*** Block opens ***
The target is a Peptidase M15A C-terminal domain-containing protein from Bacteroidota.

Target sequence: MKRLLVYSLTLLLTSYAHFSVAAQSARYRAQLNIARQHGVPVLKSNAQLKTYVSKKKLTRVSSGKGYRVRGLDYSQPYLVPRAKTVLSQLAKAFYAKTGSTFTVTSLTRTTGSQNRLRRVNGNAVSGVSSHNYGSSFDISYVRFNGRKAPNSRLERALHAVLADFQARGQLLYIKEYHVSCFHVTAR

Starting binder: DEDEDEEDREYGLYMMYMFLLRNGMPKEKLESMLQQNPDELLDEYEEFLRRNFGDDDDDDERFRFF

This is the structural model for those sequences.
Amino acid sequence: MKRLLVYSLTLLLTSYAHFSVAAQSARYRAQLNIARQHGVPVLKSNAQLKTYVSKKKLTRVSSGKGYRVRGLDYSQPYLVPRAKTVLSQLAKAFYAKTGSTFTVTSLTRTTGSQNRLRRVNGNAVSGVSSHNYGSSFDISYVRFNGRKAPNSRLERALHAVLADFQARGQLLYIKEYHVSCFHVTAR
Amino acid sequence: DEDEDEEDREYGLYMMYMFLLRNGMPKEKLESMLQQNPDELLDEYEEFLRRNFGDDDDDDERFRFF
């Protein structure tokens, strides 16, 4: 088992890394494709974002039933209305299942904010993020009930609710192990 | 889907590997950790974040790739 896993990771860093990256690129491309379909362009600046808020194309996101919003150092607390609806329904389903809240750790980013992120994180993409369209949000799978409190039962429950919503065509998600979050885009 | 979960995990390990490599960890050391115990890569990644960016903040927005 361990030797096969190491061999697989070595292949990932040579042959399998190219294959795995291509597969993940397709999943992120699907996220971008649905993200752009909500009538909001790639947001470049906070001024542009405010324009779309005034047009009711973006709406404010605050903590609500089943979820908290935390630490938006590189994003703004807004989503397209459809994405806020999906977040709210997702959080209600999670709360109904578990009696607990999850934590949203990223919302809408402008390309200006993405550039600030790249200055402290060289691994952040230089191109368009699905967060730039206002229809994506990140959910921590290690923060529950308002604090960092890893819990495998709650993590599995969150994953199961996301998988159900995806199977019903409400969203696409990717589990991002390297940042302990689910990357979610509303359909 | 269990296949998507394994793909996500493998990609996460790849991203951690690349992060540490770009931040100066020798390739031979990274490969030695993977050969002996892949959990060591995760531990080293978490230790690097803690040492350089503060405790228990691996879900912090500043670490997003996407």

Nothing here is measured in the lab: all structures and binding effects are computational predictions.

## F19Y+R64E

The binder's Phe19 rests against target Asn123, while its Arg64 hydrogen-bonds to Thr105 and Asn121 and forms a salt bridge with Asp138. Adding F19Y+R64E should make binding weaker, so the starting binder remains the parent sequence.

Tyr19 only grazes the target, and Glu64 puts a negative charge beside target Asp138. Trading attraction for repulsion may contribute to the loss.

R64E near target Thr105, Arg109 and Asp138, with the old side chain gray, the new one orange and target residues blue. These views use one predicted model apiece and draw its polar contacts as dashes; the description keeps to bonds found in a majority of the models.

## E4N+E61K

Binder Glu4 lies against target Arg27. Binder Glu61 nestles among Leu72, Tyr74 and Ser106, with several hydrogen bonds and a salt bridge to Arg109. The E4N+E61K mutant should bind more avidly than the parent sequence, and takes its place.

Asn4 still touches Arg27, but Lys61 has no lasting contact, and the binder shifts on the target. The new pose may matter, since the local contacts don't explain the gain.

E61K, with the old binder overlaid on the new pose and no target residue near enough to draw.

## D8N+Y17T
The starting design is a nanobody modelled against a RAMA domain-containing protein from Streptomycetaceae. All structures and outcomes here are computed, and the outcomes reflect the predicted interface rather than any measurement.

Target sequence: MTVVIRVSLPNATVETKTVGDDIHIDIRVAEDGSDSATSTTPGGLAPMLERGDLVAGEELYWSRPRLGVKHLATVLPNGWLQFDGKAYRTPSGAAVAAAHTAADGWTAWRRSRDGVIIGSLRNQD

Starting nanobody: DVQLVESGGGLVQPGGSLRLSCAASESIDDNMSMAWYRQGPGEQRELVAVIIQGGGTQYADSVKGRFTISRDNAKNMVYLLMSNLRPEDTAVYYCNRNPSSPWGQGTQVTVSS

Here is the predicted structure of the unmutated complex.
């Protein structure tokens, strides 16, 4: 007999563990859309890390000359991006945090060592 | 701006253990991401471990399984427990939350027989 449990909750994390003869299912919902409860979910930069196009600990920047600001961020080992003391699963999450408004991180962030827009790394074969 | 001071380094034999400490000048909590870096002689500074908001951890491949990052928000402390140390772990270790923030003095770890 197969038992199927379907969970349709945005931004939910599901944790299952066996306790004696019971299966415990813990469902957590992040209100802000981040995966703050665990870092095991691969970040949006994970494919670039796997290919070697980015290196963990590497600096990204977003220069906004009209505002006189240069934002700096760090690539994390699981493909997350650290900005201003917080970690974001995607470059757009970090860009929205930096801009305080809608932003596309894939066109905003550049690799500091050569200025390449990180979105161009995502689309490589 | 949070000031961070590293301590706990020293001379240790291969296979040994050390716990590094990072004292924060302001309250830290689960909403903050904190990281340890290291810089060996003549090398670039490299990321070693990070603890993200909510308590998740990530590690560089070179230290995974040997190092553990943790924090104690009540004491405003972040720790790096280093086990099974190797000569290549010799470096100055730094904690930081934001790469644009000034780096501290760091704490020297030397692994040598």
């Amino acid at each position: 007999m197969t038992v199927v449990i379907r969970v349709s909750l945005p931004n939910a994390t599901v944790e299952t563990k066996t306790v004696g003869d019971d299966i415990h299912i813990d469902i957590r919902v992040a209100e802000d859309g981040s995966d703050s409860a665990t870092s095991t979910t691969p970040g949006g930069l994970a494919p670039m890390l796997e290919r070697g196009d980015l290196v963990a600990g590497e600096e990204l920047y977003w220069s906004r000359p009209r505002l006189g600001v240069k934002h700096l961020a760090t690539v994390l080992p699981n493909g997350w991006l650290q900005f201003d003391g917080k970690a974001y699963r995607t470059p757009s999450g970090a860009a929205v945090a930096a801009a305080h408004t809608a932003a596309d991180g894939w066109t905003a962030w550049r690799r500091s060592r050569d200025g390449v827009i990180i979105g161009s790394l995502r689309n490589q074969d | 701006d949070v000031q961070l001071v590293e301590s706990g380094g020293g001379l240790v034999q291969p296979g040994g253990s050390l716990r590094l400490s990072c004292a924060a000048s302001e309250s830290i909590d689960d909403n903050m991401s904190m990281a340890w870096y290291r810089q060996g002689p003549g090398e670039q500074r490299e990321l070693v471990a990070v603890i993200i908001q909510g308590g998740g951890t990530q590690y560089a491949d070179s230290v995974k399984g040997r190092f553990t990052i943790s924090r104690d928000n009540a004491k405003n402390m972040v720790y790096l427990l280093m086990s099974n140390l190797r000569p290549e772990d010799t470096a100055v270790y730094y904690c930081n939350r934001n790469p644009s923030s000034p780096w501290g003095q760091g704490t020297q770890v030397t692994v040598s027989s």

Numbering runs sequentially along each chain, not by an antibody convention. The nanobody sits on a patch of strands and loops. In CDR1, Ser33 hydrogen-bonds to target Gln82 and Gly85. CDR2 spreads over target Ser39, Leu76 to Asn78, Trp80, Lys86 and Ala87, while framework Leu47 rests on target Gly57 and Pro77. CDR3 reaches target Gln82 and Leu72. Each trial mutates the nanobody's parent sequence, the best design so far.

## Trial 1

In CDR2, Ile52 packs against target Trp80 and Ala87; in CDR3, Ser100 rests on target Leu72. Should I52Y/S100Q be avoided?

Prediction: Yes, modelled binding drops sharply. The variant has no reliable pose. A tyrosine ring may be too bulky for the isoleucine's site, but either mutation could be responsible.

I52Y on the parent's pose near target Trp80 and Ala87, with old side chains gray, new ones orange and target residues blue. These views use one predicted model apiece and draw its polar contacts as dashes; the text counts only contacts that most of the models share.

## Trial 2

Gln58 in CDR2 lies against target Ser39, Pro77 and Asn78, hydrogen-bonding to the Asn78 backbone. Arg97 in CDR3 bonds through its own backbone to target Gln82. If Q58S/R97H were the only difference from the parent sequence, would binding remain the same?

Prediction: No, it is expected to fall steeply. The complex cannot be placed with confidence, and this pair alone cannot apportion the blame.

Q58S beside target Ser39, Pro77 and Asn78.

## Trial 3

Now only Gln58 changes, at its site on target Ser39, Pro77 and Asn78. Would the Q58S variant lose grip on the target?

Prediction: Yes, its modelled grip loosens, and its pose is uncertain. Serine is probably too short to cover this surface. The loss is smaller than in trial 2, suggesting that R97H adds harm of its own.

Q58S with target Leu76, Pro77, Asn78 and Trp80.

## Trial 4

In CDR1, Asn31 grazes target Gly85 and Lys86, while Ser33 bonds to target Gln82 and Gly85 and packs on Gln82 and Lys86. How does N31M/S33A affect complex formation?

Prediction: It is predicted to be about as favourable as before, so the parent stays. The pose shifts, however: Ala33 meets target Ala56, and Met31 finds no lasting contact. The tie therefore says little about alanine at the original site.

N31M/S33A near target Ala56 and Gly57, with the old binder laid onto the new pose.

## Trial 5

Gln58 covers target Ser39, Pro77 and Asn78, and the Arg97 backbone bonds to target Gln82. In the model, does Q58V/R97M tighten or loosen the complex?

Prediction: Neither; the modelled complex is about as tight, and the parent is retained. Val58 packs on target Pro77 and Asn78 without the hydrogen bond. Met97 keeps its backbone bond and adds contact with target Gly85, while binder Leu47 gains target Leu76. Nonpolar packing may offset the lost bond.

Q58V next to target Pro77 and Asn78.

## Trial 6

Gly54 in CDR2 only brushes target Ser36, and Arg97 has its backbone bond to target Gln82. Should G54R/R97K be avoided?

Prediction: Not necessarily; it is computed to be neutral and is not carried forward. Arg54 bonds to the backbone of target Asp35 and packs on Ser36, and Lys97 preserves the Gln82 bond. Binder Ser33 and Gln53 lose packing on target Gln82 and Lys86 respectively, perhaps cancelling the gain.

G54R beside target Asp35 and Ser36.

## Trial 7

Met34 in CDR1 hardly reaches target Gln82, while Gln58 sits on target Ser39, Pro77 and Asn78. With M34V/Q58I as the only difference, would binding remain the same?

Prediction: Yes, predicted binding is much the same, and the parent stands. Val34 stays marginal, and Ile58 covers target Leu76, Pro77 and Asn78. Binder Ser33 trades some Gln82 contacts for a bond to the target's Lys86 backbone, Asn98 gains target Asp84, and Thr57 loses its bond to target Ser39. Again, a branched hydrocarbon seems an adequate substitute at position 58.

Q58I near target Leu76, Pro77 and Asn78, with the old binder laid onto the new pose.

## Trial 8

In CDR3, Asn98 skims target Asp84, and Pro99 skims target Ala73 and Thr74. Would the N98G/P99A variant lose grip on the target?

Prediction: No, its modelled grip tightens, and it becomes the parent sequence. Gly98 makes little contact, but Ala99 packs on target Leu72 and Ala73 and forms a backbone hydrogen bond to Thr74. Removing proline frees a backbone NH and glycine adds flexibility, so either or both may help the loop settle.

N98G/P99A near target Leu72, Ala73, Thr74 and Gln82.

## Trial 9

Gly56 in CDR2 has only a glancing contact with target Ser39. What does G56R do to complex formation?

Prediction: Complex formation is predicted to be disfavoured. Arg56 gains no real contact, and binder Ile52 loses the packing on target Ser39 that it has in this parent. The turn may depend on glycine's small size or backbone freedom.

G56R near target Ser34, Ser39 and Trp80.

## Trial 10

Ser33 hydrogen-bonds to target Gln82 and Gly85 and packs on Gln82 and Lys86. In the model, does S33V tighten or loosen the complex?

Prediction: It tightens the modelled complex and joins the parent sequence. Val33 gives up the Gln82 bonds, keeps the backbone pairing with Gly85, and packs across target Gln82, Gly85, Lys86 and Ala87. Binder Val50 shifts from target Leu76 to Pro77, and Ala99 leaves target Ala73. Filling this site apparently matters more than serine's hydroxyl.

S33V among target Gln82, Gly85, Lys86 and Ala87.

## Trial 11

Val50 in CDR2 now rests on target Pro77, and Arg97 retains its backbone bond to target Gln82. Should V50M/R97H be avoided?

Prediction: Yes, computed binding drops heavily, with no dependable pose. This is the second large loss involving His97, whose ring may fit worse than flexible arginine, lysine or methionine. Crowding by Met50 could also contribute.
*** Block closes ***
## ACTION ITEM
Give again, exactly as written, the lines running from the first line of the data above through the line that contains "This is the structural".

## RESPONSE
The target is a Peptidase M15A C-terminal domain-containing protein from Bacteroidota.

Target sequence: MKRLLVYSLTLLLTSYAHFSVAAQSARYRAQLNIARQHGVPVLKSNAQLKTYVSKKKLTRVSSGKGYRVRGLDYSQPYLVPRAKTVLSQLAKAFYAKTGSTFTVTSLTRTTGSQNRLRRVNGNAVSGVSSHNYGSSFDISYVRFNGRKAPNSRLERALHAVLADFQARGQLLYIKEYHVSCFHVTAR

Starting binder: DEDEDEEDREYGLYMMYMFLLRNGMPKEKLESMLQQNPDELLDEYEEFLRRNFGDDDDDDERFRFF

This is the structural model for those sequences.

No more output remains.